Task directions: Provide only the number of lines in the following data that contain "transcriptional".

══ Materials provided

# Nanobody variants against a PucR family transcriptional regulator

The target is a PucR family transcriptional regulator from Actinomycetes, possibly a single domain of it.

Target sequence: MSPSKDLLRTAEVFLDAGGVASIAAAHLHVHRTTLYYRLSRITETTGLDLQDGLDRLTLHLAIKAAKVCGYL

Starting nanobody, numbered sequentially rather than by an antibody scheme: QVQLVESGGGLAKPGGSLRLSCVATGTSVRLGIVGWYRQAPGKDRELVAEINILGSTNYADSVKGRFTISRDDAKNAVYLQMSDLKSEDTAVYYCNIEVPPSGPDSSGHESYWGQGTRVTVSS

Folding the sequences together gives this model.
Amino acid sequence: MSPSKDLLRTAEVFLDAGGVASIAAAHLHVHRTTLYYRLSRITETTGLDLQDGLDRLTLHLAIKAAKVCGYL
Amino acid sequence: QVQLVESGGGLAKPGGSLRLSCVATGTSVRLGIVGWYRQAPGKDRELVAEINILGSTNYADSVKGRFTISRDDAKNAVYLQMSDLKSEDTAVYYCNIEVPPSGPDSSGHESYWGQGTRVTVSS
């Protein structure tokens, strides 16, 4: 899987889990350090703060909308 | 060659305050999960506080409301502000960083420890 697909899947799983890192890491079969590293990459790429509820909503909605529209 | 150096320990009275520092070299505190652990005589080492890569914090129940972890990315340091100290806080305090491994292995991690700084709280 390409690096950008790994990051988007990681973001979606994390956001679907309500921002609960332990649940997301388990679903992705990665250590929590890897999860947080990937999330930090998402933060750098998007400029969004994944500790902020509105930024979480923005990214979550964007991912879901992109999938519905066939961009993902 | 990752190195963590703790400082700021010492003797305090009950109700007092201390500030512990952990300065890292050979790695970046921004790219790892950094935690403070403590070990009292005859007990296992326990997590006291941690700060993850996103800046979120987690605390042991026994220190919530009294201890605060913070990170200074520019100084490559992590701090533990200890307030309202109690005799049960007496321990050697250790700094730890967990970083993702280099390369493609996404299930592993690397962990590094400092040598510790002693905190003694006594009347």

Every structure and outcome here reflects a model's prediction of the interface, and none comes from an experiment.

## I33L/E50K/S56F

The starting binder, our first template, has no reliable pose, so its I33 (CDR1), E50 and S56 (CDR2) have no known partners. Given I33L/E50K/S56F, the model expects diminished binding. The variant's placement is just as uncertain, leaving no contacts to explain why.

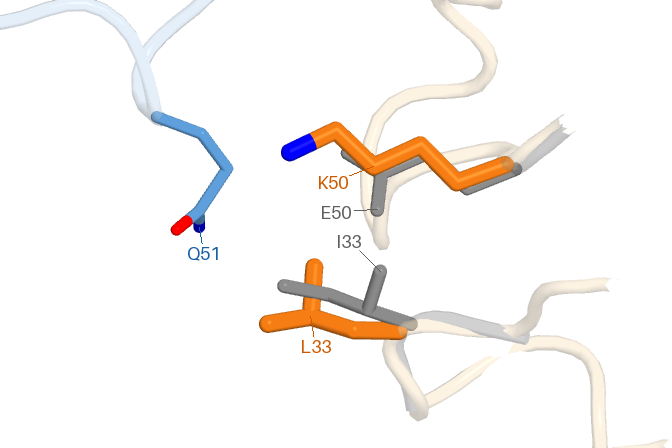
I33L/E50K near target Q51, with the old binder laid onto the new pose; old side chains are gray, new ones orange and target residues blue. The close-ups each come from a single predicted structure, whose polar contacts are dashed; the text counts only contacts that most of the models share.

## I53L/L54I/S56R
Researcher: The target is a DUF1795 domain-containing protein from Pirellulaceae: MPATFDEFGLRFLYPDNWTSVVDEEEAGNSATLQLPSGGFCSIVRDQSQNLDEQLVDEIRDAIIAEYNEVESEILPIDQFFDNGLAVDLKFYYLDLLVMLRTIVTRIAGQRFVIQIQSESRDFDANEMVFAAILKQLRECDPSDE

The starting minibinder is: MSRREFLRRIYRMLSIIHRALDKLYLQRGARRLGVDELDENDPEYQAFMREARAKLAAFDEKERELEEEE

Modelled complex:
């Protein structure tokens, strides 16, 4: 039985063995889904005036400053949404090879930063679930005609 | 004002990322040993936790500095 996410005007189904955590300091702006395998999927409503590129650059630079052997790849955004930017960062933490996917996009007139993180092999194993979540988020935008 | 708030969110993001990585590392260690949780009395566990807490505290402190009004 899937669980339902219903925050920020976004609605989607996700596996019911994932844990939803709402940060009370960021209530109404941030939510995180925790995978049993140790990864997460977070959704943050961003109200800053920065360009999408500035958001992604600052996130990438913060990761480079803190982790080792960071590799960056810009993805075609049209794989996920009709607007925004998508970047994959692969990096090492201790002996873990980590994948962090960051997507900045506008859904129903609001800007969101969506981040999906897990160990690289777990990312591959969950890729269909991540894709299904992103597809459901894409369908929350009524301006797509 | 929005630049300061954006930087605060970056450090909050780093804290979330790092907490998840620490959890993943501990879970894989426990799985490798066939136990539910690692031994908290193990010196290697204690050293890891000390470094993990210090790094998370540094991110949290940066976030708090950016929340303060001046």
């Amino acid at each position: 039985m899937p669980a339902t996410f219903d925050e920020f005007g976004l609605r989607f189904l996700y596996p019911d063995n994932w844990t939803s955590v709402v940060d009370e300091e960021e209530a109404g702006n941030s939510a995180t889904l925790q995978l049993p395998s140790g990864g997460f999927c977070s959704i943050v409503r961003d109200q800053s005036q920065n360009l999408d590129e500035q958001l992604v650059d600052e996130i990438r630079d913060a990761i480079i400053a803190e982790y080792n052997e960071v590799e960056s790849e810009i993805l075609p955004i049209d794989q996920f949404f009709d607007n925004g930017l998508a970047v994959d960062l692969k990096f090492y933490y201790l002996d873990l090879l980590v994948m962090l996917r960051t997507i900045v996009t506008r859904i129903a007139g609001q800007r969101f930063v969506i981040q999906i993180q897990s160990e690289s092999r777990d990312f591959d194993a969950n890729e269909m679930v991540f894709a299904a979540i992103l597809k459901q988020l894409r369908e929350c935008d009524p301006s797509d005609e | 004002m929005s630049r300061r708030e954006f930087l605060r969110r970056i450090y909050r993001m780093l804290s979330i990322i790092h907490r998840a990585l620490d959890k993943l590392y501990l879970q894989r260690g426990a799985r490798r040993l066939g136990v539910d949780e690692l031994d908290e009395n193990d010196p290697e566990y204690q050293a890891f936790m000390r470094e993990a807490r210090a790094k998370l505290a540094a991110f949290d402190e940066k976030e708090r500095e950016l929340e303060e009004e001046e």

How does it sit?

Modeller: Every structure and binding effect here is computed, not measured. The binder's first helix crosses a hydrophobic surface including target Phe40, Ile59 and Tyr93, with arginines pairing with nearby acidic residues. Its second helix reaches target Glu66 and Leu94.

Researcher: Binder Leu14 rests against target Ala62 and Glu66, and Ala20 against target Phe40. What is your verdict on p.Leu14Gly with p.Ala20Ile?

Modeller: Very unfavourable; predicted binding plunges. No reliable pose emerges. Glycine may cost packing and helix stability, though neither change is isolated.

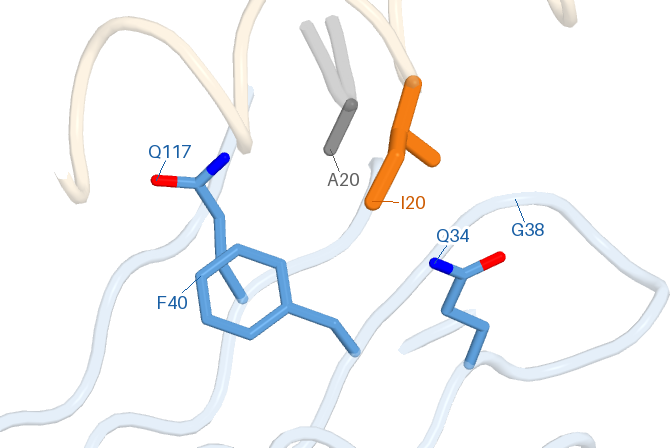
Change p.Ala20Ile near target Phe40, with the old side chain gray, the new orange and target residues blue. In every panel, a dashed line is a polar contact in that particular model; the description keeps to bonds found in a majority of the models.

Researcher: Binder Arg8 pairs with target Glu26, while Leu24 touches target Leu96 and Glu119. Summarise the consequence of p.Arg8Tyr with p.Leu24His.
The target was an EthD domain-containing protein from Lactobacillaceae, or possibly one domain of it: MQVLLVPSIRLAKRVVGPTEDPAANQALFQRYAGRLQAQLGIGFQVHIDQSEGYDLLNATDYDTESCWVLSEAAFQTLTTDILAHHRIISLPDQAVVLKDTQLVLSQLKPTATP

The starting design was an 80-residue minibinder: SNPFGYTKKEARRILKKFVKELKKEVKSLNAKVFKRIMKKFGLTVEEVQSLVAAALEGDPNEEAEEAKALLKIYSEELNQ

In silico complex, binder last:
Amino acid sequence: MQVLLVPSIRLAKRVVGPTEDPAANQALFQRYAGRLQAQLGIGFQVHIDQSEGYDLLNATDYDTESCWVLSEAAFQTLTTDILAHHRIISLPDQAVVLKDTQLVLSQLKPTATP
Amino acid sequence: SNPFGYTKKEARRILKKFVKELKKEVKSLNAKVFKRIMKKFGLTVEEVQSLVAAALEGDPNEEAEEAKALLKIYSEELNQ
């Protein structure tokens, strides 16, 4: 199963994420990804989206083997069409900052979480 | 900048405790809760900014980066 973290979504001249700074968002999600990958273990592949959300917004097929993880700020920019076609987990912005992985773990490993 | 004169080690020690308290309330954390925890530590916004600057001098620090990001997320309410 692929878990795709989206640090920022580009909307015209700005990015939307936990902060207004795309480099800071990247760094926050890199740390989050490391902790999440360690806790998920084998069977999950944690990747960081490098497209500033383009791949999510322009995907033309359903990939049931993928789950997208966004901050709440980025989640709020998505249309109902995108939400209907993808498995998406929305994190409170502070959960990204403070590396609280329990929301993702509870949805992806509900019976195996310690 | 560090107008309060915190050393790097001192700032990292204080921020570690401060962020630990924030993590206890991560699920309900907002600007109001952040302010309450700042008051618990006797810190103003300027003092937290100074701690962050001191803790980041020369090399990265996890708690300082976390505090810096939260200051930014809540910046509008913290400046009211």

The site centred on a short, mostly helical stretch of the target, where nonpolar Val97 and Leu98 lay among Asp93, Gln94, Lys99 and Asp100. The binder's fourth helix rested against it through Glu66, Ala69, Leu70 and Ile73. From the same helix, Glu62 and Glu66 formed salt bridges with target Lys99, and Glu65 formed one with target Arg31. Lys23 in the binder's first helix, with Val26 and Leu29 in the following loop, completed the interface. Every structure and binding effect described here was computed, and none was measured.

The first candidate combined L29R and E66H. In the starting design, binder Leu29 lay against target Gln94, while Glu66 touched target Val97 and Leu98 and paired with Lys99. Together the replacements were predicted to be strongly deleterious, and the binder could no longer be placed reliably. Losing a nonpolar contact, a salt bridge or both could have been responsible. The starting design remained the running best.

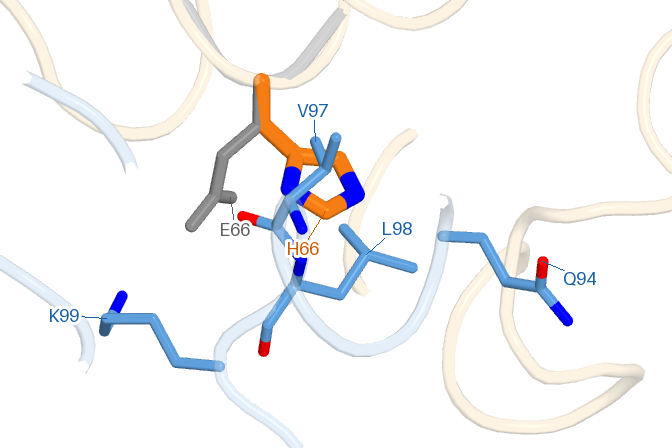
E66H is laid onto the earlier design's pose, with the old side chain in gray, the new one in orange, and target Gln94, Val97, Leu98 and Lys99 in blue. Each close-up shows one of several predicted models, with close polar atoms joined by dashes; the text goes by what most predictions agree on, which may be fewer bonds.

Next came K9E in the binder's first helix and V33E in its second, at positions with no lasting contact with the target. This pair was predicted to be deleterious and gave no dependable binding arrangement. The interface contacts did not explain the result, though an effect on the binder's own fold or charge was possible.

════

Solution for this task: 2